Seahawks Coach Pete Carroll said his team is healthier now than at any time all season. The Seahawks play the Washington Redskins Sunday at FexEx Field. / Drew Sellers, Sportspress Northwest

If the Seattle Seahawks lose Sunday to the Robert Griffin III-led Washington Redskins at FedEx Field, they will not be able to point to injuries as an excuse. In his final press conference before the NFC wild card game, coach Pete Carroll said Friday that he can’t recall having a healthier team at this time of year than he has now.

“We’re about as healthy as we could get,” said Carroll. “The two guys on the (injured) list are both probable, and everybody else is going fine. We’ve got some issues to figure out — who’s up and down, but other than that we’re very, very fortunate. You’re going to look at the same eleven on both sides that started the season so we’re pretty fortunate there. I can’t remember this ever happening. Maybe I’m more aware of it this time for some reason, but I can’t remember that ever happening.”

The two players at issue, DBs Jeremy Lane and Marcus Trufant, practiced this week. Carroll said Lane has a sore knee, but is ready to go. Trufant has already been slotted into Seattle’s nickel package.

The Seahawks, who have won five in a row and seven of their past eight, will also have back CB Brandon Browner. Browner has been absent for four weeks serving a four-game suspension for using performance-enhancing drugs. Carroll said Browner spent the week “knocking off the rust.”

“He’s trying to get back,” Carroll said. “It’s late in the season and the tempo in practice is not as high is it is earlier in the season, so he doesn’t get as much work. We have to bring him on slowly. We’ll be ready for him in case he gets tired or something. He seems to be in great shape. He ran the whole time (during the suspension) and everything looks fine, but we’re just going to watch him.”

The Seahawks have a dismal record against Washington in regular-season games — four wins, 11 losses, including the last six in a row  — but are 2-0 against Washington in playoff contests. However, both wins, in 2006 and 2008, came in Seattle. The Seahawks have not won a road playoff game since Dec. 31, 1983, when they defeated rookie Dan Marino and the Miami Dolphins 27-20. In the 30 years since, Seattle is 0-for-9 in road playoff contests, including a Super Bowl loss to Pittsburgh in February 2006.

“Just think, how old is Earl Thomas?” Carroll said. “None of our guys even had a clue. They don’t even know who Ronald Reagan is (president the last time the Seahawks won a road playoff game).

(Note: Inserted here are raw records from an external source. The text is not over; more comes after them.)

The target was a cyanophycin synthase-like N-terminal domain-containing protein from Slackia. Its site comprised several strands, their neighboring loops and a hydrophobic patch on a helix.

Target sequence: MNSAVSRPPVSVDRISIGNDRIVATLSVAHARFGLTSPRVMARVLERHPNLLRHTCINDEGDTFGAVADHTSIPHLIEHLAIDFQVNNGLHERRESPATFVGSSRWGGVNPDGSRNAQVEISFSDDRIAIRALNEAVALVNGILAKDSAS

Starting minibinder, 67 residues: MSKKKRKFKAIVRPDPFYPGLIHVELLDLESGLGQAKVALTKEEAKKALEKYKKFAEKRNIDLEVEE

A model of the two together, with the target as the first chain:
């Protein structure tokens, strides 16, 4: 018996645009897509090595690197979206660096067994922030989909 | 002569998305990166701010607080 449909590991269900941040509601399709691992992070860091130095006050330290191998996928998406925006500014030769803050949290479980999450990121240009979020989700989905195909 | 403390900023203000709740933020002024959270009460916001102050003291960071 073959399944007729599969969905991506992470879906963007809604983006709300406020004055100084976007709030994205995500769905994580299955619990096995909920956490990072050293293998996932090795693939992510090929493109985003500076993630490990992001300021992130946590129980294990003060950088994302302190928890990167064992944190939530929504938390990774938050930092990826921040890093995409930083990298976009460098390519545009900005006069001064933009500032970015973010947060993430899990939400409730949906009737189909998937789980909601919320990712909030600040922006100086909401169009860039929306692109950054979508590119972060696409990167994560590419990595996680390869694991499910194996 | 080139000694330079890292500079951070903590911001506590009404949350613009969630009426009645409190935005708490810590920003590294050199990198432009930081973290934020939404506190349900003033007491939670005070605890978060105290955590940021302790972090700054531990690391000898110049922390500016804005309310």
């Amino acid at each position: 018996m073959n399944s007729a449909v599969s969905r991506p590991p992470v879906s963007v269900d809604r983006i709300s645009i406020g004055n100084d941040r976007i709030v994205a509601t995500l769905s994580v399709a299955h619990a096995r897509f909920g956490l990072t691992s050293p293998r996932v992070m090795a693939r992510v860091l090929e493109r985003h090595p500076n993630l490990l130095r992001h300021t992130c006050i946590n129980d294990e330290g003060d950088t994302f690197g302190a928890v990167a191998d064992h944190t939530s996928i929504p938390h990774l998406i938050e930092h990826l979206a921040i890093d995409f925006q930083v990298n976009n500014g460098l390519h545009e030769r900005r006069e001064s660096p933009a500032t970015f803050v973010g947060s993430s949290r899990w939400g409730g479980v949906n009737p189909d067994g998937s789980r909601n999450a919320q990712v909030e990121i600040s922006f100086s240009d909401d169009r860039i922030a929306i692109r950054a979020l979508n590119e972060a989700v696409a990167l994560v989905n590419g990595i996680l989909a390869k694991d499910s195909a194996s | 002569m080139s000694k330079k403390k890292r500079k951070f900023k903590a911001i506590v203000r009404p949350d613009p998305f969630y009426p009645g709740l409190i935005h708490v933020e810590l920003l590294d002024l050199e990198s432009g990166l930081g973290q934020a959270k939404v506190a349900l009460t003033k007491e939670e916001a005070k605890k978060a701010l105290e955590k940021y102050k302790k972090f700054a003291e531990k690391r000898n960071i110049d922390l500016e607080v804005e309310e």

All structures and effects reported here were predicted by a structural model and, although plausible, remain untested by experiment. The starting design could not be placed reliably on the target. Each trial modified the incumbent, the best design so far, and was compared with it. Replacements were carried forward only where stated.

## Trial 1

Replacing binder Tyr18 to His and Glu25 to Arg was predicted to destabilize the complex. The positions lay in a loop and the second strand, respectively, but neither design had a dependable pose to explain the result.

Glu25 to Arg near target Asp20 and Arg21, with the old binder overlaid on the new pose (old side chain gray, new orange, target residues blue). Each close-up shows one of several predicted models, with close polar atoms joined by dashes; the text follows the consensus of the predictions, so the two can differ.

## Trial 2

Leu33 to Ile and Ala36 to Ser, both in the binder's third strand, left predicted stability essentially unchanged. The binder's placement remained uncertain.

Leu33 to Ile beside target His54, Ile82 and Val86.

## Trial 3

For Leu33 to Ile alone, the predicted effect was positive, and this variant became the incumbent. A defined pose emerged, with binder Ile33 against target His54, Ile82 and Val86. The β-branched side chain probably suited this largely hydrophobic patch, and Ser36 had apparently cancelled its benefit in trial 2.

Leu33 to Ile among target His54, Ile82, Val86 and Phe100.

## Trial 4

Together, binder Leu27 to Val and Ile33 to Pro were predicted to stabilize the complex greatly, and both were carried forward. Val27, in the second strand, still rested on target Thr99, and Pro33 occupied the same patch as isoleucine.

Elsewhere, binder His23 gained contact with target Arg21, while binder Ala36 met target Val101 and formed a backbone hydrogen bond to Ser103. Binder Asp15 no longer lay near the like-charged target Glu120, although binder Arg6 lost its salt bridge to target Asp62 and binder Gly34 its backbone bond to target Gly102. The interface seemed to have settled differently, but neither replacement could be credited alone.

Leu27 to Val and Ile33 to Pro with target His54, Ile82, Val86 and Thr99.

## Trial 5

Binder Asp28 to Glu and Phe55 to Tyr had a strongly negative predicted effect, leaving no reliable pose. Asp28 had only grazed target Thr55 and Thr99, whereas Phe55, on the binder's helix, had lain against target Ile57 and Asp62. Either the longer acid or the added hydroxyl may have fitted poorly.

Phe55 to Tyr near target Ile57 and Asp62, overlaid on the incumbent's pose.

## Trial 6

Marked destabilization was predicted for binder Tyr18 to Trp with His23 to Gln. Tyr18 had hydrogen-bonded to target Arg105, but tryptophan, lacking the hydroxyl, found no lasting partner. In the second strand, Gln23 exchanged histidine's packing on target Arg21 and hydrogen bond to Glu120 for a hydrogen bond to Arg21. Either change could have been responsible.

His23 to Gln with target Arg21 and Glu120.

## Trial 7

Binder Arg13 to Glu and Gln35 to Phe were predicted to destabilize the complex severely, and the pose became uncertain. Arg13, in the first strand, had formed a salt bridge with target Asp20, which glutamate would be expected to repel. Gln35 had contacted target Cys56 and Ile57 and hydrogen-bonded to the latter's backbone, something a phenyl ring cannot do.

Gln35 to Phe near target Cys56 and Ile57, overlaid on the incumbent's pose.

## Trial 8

That just sheds some light on how much that factors in.”

To defeat Washington, Seattle’s No. 1-ranked defense (15.5 points per game) not only needs to find a way to contain Griffin, a rookie quarterback voted to participate in the Pro Bowl, but rookie running back Alfred Morris, who had a 200-yard, 3-TD game against the Dallas Cowboys in Washington’s final game of the regular season. Morris ran for 100 or more yards in seven games this season.

With that 200-yard effort, Morris reached 1,613 yards and surpassed Seattle’s Marshawn Lynch (1,590 yards) as the NFL’s second-leading rusher, behind Minnesota’s Adrian Peterson.

“This is the best running team there is,” Carroll said of the Redskins. “What we have done is that we played really good defense by complementing both sides with the running game and the passing game, and keeping points down. What I’d like to do is just shut it down and do the things we need to do coverage-wise.

“We haven’t been as dominant numbers-wise. Our average per rush against us is higher than it’s been. I think we’re well away from the first San Francisco game. We made a bunch of errors there, and we’re not doing that kind of stuff now, hopefully. This is a whole different offense, a whole different style, and there could be some big spaces out there so hopefully we can keep those things down.”

While the Seahawks have won five in a row, the Redskins have won seven straight. Seattle is listed as a three-point favorite.

 

Share.

3 Comments

  1. I just love when you cite the Seahawks playoff history. The whole dogdamn sports punditocracy has the same weird speech pattern. Everything before this year means exactly nothing. Exactly. Nothing. This team has never played a playoff against anyone. Ever.

    It would probably be mean of me to point out that quoting a team’s playoff record back to the pleistocene is a clear indication that the typist has nothing to say, so I won’t.

  2. Both are young teams with rookie QB’s. Anything can happen in this game. Since the Seahawks are only a couple years removed from their last playoff appearance whereas the Redskins haven’t been there since 2007. I’ll predict a 27-20 Seahawk win.

  3. Redskin’s defense is too weak to contain the Hawk’s offense. Once Seattle takes the lead, it’s all down hill from there. Hawks can pin their ears back and will probably have a shot at their second string QB.